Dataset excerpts
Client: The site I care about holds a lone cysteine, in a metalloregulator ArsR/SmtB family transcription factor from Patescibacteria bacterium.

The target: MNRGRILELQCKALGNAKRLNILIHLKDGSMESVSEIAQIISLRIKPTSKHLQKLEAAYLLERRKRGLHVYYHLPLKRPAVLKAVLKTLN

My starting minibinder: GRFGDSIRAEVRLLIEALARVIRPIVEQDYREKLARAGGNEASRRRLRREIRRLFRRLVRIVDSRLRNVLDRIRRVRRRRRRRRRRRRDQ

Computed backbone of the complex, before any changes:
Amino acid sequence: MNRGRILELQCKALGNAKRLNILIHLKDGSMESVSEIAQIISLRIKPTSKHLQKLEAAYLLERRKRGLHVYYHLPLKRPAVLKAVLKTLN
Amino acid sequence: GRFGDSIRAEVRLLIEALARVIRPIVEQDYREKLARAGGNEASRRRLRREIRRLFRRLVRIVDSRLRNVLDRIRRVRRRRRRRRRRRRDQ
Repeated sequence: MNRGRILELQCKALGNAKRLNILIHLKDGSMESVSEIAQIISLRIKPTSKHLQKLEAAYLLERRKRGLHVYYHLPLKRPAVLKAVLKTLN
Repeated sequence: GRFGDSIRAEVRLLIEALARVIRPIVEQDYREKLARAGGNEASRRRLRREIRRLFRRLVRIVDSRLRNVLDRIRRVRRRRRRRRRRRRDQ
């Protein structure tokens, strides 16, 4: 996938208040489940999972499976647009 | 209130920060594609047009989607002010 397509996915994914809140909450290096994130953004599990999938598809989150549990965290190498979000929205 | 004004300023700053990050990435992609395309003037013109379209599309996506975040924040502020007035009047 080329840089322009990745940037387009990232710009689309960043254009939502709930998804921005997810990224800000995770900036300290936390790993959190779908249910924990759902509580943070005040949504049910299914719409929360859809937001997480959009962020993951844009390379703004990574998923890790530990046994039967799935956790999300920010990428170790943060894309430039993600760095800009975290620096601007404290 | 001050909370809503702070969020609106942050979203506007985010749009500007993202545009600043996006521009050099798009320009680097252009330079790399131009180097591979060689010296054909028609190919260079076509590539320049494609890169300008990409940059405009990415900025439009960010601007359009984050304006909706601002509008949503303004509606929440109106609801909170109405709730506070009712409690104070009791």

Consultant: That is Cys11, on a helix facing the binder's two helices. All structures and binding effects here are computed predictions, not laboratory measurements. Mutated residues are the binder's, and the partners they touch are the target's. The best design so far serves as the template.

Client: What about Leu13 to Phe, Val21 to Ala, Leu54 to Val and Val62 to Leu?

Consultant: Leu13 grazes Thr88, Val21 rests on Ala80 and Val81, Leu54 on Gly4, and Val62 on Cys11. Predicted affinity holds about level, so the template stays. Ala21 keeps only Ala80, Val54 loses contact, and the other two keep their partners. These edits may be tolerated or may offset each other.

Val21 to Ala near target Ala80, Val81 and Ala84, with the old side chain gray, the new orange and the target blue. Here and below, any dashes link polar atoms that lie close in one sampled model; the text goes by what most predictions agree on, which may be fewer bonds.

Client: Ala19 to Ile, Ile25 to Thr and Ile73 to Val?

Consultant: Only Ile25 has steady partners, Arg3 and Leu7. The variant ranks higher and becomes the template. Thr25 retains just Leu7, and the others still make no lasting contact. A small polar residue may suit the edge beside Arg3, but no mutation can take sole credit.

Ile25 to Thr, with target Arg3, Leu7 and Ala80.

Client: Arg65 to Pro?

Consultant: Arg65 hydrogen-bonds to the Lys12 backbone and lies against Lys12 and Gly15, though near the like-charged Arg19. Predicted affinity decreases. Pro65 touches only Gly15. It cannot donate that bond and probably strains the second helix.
==
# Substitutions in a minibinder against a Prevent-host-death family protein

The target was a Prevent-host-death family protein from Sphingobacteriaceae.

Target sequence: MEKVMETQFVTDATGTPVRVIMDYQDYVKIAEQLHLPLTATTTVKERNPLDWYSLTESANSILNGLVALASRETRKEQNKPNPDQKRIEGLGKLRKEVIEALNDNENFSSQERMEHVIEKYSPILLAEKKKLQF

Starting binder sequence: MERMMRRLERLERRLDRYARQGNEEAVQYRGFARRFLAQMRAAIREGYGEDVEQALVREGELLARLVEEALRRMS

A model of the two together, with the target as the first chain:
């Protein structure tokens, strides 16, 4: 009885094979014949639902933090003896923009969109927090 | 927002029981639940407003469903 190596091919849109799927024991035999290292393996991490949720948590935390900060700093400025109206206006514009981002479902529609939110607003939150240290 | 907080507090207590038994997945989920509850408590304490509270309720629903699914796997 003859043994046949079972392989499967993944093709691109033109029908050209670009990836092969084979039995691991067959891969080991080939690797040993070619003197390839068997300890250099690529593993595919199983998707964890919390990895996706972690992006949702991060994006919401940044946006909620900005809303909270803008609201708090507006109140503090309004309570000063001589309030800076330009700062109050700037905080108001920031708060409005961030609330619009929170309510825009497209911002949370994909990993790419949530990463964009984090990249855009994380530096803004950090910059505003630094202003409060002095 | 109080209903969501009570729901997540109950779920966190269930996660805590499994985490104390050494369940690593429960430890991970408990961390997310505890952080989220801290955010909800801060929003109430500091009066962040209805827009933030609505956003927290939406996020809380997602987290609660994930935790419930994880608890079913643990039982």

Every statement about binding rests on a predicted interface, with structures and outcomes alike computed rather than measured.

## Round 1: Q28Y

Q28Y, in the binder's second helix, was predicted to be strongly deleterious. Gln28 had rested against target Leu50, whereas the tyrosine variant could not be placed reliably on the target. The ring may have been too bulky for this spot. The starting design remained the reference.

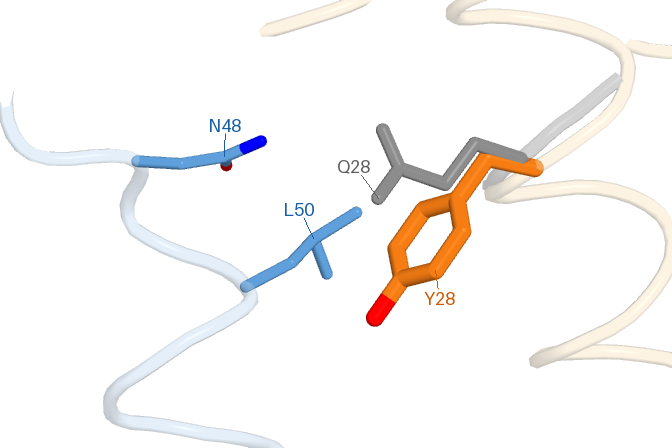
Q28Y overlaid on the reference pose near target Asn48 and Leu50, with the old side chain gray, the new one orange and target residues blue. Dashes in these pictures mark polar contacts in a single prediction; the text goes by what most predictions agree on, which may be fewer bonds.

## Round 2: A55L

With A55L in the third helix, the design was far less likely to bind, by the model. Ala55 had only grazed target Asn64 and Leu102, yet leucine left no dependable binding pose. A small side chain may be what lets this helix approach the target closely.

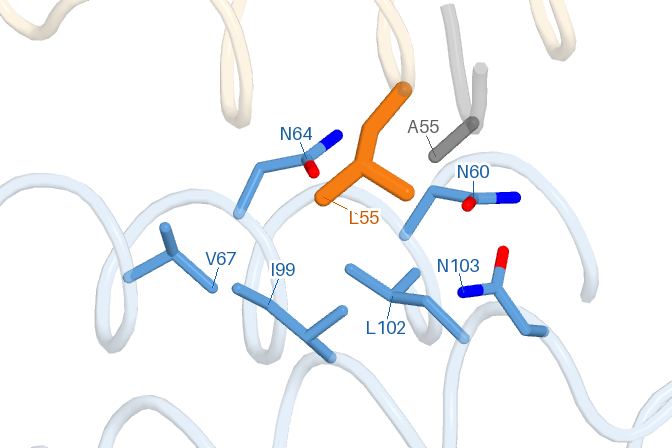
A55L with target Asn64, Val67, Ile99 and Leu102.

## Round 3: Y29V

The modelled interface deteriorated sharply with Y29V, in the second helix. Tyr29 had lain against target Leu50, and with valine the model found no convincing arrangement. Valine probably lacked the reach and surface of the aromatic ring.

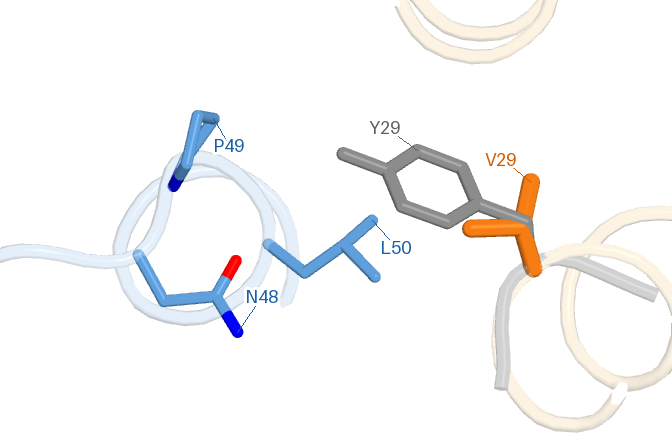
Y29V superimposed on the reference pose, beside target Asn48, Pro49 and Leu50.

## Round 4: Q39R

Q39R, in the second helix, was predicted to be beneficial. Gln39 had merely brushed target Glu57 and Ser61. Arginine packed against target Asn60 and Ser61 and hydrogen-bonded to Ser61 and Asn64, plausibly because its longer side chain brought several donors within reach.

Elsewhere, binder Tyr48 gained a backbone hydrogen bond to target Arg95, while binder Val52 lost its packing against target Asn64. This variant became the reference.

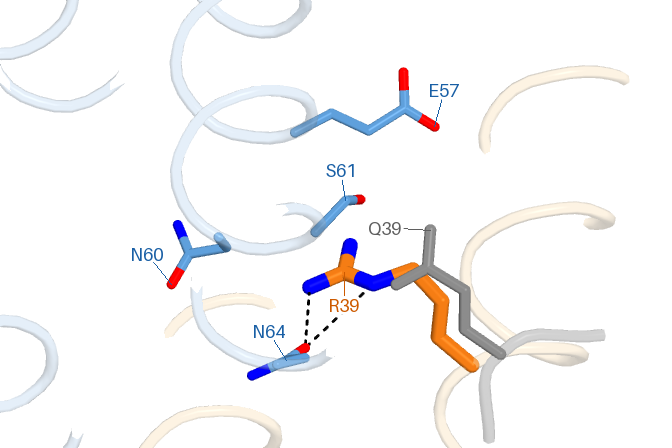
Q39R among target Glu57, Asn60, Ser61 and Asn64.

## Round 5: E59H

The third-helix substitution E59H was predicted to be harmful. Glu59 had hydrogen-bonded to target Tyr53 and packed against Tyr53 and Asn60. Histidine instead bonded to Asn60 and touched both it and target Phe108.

§ **TASK DESCRIPTION**: From the entries above, give again exactly the lines running from the line with "Client: What about" to the line with "Consultant: Arg65 hydrogen-bonds"; include both of those lines.

§ **WRITTEN SOLUTION**:
Client: What about Leu13 to Phe, Val21 to Ala, Leu54 to Val and Val62 to Leu?

Consultant: Leu13 grazes Thr88, Val21 rests on Ala80 and Val81, Leu54 on Gly4, and Val62 on Cys11. Predicted affinity holds about level, so the template stays. Ala21 keeps only Ala80, Val54 loses contact, and the other two keep their partners. These edits may be tolerated or may offset each other.

Val21 to Ala near target Ala80, Val81 and Ala84, with the old side chain gray, the new orange and the target blue. Here and below, any dashes link polar atoms that lie close in one sampled model; the text goes by what most predictions agree on, which may be fewer bonds.

Client: Ala19 to Ile, Ile25 to Thr and Ile73 to Val?

Consultant: Only Ile25 has steady partners, Arg3 and Leu7. The variant ranks higher and becomes the template. Thr25 retains just Leu7, and the others still make no lasting contact. A small polar residue may suit the edge beside Arg3, but no mutation can take sole credit.

Ile25 to Thr, with target Arg3, Leu7 and Ala80.

Client: Arg65 to Pro?

Consultant: Arg65 hydrogen-bonds to the Lys12 backbone and lies against Lys12 and Gly15, though near the like-charged Arg19. Predicted affinity decreases. Pro65 touches only Gly15. It cannot donate that bond and probably strains the second helix.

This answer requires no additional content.